Le terrain de l’évaluation du stress apparaît lui aussi comme un marché porteur. La société TNR propose ainsi le Stressomètre Comby (de 487 à 687 Euros selon les options), un appareil inventé par Bruno Comby, polytechnicien et spécialiste de physique nucléaire. « Le nec plus ultra de la santé préventive : la mesure du tremblement nerveux au repos (TNR) évalue votre niveau de stress avec précision et vous apprend à le contrôler », claironne la publicité. Voire… « Evaluer le stress demande de croiser une multitude de mesures : des questionnaires, des entretiens individuels, l’observation des conditions de travail mais aussi des marqueurs biologiques par des dosages d’adrénaline dans les urines, de cortisol salivaire ou encore la mesure de la fréquence cardiaque », précise Laurence Weibel, neurobiologiste, spécialiste de la prévention du stress au travail à la Cram Alsace-Moselle. Une simple machine ne saurait donc suffire…

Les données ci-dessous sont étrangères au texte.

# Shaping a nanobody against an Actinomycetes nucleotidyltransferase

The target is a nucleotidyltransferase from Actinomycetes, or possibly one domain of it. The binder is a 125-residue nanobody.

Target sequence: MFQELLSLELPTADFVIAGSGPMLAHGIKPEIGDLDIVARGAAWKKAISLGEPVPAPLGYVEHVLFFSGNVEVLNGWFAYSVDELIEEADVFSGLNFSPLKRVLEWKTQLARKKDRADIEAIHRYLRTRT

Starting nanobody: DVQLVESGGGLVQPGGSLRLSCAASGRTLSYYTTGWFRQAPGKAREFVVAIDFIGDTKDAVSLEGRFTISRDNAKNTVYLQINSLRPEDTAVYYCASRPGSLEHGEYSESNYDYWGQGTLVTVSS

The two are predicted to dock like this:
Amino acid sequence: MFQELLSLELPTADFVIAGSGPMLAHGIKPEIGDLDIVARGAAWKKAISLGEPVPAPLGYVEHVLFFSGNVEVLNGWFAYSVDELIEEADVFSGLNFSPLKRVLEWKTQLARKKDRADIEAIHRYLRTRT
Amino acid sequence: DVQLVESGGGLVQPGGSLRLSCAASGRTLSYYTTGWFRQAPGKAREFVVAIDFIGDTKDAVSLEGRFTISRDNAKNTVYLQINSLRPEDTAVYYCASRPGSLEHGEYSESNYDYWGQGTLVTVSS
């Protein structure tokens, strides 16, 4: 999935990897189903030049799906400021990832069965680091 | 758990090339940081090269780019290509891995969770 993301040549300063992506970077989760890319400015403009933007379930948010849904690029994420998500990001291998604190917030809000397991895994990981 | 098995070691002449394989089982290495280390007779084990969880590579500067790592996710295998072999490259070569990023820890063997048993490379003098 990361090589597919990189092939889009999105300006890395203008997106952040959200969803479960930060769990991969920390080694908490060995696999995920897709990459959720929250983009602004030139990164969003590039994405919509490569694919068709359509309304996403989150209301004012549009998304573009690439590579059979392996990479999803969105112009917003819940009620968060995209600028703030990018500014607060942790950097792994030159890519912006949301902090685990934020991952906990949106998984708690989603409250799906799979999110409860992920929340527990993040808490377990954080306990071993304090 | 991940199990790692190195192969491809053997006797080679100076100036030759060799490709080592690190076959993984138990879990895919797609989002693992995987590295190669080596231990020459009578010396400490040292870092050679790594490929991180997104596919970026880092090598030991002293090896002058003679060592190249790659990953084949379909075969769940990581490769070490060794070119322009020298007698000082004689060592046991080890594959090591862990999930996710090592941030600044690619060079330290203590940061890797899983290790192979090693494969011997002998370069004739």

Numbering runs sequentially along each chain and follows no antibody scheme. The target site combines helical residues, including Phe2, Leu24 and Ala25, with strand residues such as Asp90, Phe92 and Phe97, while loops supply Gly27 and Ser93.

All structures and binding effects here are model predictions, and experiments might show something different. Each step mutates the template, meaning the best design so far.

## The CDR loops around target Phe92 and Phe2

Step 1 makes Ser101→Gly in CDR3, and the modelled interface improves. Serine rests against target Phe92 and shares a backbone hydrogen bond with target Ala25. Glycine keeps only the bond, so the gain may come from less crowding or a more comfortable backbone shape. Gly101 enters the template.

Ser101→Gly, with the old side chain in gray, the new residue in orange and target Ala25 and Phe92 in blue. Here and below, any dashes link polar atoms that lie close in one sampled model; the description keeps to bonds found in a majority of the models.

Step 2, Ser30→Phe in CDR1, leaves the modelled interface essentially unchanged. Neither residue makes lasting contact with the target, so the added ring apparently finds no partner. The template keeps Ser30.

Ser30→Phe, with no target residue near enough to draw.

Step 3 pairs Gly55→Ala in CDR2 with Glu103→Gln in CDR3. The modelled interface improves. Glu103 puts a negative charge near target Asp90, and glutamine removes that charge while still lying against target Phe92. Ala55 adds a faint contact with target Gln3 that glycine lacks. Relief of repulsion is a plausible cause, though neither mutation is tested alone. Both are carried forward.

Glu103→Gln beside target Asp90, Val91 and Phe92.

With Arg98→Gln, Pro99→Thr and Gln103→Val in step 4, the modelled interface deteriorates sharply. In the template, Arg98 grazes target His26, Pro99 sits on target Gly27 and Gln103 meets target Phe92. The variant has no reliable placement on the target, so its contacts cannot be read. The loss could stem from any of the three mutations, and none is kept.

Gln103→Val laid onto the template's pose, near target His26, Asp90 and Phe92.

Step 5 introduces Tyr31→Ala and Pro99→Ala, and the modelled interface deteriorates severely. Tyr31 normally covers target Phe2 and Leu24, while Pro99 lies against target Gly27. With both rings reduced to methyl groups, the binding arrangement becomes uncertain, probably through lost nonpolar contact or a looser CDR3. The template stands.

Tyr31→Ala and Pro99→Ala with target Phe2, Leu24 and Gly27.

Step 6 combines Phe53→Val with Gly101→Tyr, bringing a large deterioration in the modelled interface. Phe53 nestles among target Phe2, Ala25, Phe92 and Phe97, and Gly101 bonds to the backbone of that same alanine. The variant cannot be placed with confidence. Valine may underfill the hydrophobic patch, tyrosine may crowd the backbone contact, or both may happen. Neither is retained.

Les iridologues affirment, eux, repérer le stress à l’oeil nu, dans l’iris de leurs clients. « S’il y a trois anneaux dans l’iris, c’est un terrain spasmodique, donc favorable au stress », affirme monsieur V., iridologue formateur dont les séminaires sont facturés 200 Euros les deux jours. Pourtant, aucune recherche n’a permis de montrer l’efficacité de l’iridologie (1). Même verdict pour le reiki (de 40 Euros à plus de 100 Euros la consultation), une méthode venue du Japon et dont les praticiens transmettraient une mystérieuse énergie vitale par imposition des mains au-dessus de la zone malade. Deux récentes études ont conclu sans détour que le reiki n’avait aucune efficacité (1). C’est dans un magasin bio que se termine ma quête. Une vendeuse me propose « la » solution efficace : « les fleurs de Bach » et en particulier le Rescue (« sauvetage »). Une macération de fleurs mélangée à du cognac dans un flacon de 10 ml. « Dès que vous êtes stressé, mettez quatre gouttes sous votre langue. C’est sans danger. » Sans danger et sans effet. Une étude de mai 2009 (1) a montré que les fleurs au cognac n’ont aucun bénéfice pour la santé. A 13 Euros le flacon de 10 ml, soit 1300 Euros le litre, cela fait cher le placebo !
(1)Alerte FDA sur le SCIO EPFX (en anglais) www.accessdata.fda.gov/cms_ia/importalert_231.htm
(2) Munstedt K, El-Safadi S, Bruck F, Zygmunt M, Hackethal A, Tinneberg HR: Can iridology detect susceptibility to cancer? A prospective case-controlled study. J Altern Complement Med. 2005 Jun;11(3):515-9
Ernst E. Iridology: not useful and potentially harmful. Arch. Ophthalmol. 2000 Jan;118(1):120-1
(3) A systematic review of the therapeutic effects of Reiki.
http://pediatric-pain.ca/professional/international-Forum/pdf/15.pdf
(4) Bach Flower Remedies for psychological problems and pain: a systematic review.